“不过是荒谬无聊的暗示。”
“当然。”考克瑞尔警探欣然赞同道,“我猜她是想暗示:如果向她扑过去的是她的情人,紧接着灯光熄灭了,那么这位先生接下来要做的,怎么也不像是立刻离开这位女士,跳窗而逃——因为据说这位女士骄傲得很。但假如果真如此,假设盛怒的丈夫冲进房间,发现只剩她一个人,于是弯下身,趁她来不及起身,就勒死了她——他的父亲更不可能将我们的注意力引向这个细节。那么为什么提到‘他弯腰看着她’呢?”

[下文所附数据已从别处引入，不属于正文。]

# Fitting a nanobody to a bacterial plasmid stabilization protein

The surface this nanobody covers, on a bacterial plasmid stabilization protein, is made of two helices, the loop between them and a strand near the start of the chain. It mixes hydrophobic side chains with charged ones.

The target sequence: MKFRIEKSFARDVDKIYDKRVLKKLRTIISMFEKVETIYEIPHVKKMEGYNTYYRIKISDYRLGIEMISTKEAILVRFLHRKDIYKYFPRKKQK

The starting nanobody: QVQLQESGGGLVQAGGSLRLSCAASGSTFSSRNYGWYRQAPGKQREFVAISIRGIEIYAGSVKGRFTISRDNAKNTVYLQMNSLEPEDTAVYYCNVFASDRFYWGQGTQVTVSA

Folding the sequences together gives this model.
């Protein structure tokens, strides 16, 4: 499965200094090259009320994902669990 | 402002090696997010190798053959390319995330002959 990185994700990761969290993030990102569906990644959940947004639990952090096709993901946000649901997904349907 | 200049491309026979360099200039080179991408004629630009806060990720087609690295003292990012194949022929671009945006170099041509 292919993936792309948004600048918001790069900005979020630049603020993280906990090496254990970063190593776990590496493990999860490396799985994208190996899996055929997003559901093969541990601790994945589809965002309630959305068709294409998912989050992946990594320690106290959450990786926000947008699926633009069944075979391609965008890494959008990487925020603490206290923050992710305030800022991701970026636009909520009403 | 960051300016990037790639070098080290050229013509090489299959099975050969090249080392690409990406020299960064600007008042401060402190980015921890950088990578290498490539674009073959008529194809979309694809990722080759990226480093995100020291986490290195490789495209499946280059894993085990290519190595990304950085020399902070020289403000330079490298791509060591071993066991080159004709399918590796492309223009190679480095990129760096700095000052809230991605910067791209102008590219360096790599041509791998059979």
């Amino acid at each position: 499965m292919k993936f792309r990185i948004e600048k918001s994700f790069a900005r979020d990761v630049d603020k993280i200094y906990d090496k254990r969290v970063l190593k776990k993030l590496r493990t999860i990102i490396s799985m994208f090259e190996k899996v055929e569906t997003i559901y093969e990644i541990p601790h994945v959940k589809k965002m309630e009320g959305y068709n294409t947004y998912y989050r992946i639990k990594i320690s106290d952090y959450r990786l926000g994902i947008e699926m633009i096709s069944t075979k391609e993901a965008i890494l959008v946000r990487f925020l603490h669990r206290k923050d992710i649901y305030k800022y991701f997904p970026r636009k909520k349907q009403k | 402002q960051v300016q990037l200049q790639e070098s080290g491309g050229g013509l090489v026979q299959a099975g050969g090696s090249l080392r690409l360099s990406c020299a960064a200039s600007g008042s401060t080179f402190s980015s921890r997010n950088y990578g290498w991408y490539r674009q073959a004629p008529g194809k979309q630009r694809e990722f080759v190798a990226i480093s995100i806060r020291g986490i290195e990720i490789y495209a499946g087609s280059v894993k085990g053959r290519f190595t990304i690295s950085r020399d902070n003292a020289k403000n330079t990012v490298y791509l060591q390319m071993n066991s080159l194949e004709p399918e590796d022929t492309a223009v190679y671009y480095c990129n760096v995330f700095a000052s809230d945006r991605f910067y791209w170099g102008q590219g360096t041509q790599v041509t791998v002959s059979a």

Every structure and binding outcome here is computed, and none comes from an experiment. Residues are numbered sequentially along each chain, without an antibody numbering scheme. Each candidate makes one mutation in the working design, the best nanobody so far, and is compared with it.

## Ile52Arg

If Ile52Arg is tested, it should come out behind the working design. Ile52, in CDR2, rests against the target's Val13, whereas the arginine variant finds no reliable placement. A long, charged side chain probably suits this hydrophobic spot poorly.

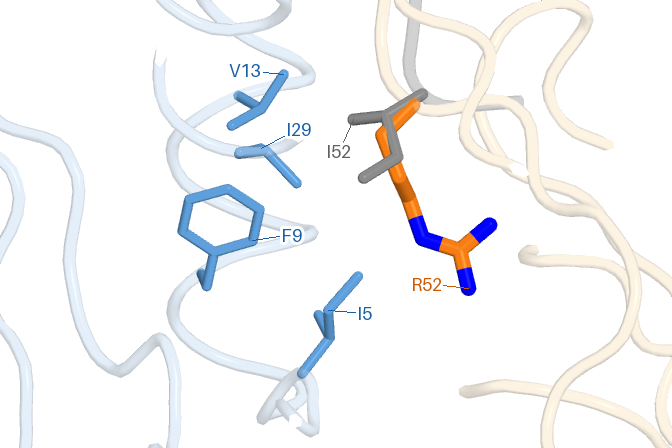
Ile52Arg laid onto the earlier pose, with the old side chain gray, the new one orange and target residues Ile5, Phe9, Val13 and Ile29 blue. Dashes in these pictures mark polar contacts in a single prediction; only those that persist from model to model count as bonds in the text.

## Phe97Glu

“确实如此。非常精彩。”老人说道。魔术师手里只剩下亲切赞赏这张牌了。
“可她的故事达到了预期的效果。”
“仍然在拖延时间,就在我要求他们卸妆之前。他们做梦都没想到,我把詹姆斯·德拉贡带回警察局,这样一来,我浪费了更多时间。”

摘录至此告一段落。